In a last ditch effort to derail reform, the Republicans tried to reinsert Stupak's strict anti-abortion language into the reconciliation package. The Republicans were trying to poison the reconciliation bill in order to threaten its chances in the Senate, explains Mike Lillis of the Washington Independent. The gambit failed. When Stupak rose to speak against the motion, he was shouted down by Republican representatives. One unidentified member called Stupak a "baby killer."
Bad with the good
Health care reform is not the progressive panacea that many had hoped for. The private insurance industry remains firmly in control, buttressed by government subsidies and no competition from the public sector. However, real changes are coming.
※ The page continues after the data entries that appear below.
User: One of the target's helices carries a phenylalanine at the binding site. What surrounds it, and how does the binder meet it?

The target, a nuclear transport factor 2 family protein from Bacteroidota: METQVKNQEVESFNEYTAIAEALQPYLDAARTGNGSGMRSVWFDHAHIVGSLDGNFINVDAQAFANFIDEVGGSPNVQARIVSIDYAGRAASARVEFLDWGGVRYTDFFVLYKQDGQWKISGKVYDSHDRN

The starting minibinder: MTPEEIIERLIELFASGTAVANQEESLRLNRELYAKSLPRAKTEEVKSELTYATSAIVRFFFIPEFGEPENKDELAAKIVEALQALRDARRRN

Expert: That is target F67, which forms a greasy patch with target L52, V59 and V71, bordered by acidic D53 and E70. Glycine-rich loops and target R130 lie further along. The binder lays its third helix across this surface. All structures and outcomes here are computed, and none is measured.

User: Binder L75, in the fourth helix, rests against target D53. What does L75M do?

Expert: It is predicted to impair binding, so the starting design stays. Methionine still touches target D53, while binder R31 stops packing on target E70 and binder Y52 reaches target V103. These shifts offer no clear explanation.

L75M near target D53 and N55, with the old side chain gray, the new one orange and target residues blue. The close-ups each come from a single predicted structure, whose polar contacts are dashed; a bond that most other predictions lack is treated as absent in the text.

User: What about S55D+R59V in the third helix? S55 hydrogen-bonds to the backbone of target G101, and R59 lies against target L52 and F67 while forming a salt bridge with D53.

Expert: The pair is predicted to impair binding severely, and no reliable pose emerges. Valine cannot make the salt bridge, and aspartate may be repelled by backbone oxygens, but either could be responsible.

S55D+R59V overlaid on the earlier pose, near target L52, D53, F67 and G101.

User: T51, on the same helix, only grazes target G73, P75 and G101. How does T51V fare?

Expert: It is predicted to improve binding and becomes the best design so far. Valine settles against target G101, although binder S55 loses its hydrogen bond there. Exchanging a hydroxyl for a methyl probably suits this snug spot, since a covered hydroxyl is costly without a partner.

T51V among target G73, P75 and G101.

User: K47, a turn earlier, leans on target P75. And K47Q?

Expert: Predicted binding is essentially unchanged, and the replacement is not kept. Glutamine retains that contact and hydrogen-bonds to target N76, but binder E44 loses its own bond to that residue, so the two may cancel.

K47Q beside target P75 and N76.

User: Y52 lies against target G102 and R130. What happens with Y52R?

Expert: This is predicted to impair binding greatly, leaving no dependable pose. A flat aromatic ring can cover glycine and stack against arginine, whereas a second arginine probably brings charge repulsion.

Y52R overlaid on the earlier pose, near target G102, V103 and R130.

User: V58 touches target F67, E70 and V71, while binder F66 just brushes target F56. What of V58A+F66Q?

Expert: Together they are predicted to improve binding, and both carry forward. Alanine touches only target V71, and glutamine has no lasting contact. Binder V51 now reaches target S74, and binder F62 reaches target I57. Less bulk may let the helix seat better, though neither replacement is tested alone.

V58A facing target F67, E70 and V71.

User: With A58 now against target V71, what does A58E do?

Within the next 6 months, children will be allowed to stay on their parents' health plans until age 26. Lifetime benefit caps are history, and annual caps will be regulated. Insurers will no longer be allowed to dump customers who get sick, or offer coverage to children for everything but their preexisting conditions.
Going down in history
Whatever else Obama may accomplish, he will go down in history as the president who put the United States on the path to universal health care. Skeptics said it couldn't be done. Adele Stan observes in AlterNet:
It took the first African-American president and the first woman Speaker of the House to do what generations of politicians had failed to do: create a federally regulated health-care reform program that extends health insurance coverage to the majority of Americans.
Health care reform is not an end in itself, it's a process. Passing this legislation is the first step towards establishing health care as a right of all Americans. Like any attempt to expand the rights of the disenfranchised, the struggle will be met with fierce resistance.